[Saved entries]
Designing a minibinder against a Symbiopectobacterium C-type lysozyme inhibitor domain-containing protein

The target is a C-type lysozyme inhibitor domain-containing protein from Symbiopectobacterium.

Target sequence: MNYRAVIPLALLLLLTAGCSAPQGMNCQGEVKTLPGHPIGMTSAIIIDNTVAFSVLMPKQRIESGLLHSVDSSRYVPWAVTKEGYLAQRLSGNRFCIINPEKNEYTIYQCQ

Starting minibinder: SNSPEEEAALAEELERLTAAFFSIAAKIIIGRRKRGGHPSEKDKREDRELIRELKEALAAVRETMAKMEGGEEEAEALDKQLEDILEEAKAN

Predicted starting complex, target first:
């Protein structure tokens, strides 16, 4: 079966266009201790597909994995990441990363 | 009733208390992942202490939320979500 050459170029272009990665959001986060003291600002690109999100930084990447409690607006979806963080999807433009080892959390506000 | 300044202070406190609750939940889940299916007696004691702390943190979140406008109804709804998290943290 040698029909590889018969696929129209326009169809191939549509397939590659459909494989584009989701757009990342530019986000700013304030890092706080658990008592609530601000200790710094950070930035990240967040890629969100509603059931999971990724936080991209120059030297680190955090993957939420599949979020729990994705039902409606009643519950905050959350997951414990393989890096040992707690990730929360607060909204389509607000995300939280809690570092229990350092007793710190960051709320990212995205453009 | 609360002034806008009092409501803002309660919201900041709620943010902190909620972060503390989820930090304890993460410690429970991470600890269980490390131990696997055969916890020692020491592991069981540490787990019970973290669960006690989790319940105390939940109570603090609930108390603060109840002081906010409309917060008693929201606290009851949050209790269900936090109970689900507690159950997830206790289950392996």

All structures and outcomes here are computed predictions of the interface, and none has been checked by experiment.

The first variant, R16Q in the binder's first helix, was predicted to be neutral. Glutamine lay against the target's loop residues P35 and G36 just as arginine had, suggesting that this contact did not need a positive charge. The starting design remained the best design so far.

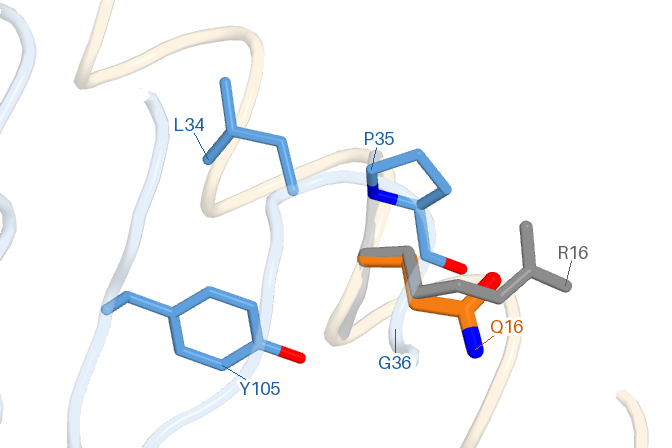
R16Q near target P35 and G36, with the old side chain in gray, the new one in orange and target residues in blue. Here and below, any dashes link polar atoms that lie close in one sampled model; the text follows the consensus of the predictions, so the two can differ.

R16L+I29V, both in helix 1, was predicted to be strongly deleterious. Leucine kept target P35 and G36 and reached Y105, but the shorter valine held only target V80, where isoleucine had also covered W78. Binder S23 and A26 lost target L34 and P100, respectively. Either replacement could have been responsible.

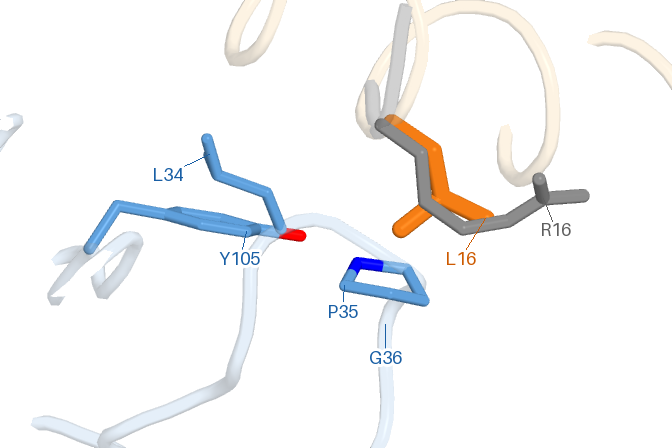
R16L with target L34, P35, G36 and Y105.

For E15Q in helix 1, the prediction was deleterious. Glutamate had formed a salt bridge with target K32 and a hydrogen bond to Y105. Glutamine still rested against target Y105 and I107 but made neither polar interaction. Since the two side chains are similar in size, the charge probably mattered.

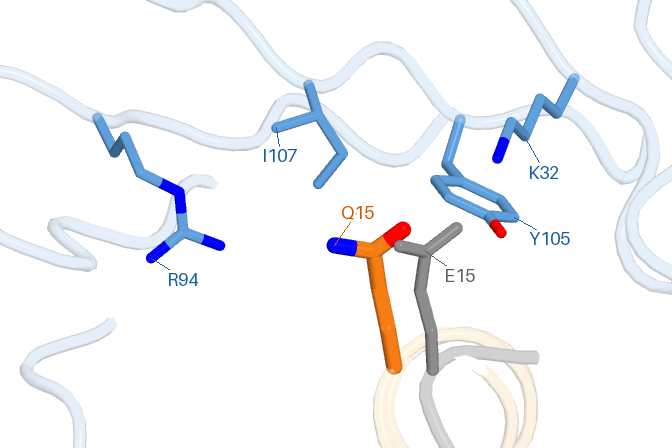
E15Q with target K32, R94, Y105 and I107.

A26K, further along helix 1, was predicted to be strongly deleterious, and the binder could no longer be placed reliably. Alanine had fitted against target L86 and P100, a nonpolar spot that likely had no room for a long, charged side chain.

### TASK ITEM:
Only a number is wanted here: how many lines in the entries contain the word "containing"?

### COMPLETED TASK:
2